The industry used to encourage producers to aim high and produce better quality beef, and they succeeded. The number of carcasses grading USDA Choice or Prime has increased by 20 percent in the last 10 years.
However, it may not be what consumers are looking for. Consumption has dropped to about 55 pounds per capita from 90 lb. 30 years ago.
“If it was quality alone, we would not continue to see that erosion in per capita consumption,” Close said.
However, consumption might have dropped even further if quality had not improved, he added.
Close said 60 percent of beef consumption is ground product, even though the industry continues to focus on high grade muscle cuts.
Retail prices for all meat soared from 2000-13: broiler prices by 24 percent, pork by 45 percent and Choice grade beef by 72 percent.
At the same time, the price of a package of hamburger has been closing in on the Choice cuts.
“All beef prices have escalated at a faster rate than Choice beef prices. That gives us very compelling evidence that consumers have downgraded the items they are buying,” he said.
“We will see additional price narrowing between these two items.”
Hamburger is not an inferior product, he added. It comprises lower priced components such as beef trimmings as well as cow and bull meat.
Trimmings have been trading at a premium to the overall cutout because of higher consumer demand for the ground product.
Also, consumers are looking for ground beef at 93 percent lean with seven percent fat rather than a lean to fat ratio of 85-15.
Close said more muscle cuts should be ground because fewer cows are going to slaughter and less lean meat is available from suppliers such as Australia.
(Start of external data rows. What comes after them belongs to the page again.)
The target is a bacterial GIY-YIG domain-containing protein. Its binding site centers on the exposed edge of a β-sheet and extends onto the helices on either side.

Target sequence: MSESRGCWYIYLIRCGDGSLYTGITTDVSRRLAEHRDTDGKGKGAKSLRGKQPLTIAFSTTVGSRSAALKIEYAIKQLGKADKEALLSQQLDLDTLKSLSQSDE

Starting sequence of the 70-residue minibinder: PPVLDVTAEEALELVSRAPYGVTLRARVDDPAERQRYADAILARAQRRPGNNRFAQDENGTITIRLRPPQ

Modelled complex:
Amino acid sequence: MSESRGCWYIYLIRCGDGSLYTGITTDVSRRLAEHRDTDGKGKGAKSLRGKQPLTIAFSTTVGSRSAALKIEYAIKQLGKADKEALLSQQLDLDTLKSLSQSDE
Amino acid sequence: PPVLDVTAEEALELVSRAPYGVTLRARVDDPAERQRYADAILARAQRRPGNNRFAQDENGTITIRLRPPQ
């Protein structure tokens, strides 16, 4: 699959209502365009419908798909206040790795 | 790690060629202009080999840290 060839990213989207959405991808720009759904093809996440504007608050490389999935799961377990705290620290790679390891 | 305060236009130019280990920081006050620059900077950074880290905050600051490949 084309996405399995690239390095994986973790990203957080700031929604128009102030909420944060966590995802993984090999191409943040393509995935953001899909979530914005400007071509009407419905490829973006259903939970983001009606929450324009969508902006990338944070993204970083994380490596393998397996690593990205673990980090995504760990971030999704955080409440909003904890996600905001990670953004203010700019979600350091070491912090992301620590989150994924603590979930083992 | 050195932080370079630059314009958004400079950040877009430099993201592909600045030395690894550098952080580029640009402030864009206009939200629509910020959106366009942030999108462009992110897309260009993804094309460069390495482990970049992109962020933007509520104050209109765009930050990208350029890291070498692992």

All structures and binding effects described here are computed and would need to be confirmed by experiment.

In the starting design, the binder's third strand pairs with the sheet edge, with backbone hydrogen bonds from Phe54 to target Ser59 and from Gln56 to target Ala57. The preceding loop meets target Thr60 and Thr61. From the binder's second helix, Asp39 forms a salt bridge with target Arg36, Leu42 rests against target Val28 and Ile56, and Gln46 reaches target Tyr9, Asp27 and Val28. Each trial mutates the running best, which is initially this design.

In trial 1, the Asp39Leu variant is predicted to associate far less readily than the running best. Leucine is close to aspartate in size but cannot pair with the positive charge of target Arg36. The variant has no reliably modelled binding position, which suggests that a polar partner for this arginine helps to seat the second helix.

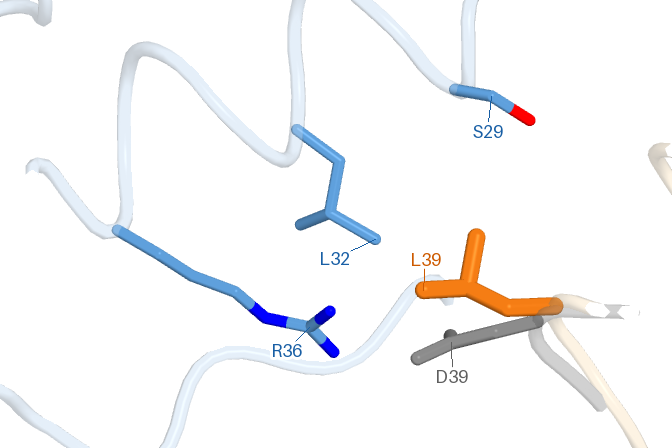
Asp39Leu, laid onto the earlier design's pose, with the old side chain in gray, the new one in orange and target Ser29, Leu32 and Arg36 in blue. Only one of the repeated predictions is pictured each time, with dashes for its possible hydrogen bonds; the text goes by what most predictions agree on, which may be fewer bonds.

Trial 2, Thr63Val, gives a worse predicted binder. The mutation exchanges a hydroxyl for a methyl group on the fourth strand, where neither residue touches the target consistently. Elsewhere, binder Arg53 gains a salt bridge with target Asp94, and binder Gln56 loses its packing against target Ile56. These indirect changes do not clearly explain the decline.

The Australian herd has been declining because of drought, which resulted in the biggest cow slaughter in 34 years. However, it is a sellers’ market, and cow beef has found more value in China.
Close said Australian exports directly to China increased by 635 percent last year. This trade pattern is only going to grow, he added.
Mexico is in transition and is developing a feeding and processing facility that can handle 250,000 cattle in Durango.
There will be fewer live cattle coming into the U.S. as a result.
In December, the U.S. Department of Agriculture circulated a proposal to accept fresh beef from Brazil with shipments possible by mid-2014. Foot-and-mouth disease outbreaks had previously required Brazilian beef entering the United States to be cooked.
Convenience is another reason for the growth in the grind.
Close estimated that 75 percent of consumers have no meal plans at the end of the working day. Hamburger is easy and can be turned into a meal in 30 minutes.
There is also a decline in cooking skills among young people, who can handle ground beef with more confidence. As a result, more grinding meat will have to come from the fed steer and heifer supply.
The industry needs to select the bottom half and change the way those cattle are fed for market. They could be left on forage longer or given lower quality feed for a longer period. The ribs and loins could be sold to retail as low Choice and the rest ground.
Close said implementing such a program could be best handled at the regional level, where plants are looking for supply so they can stay open.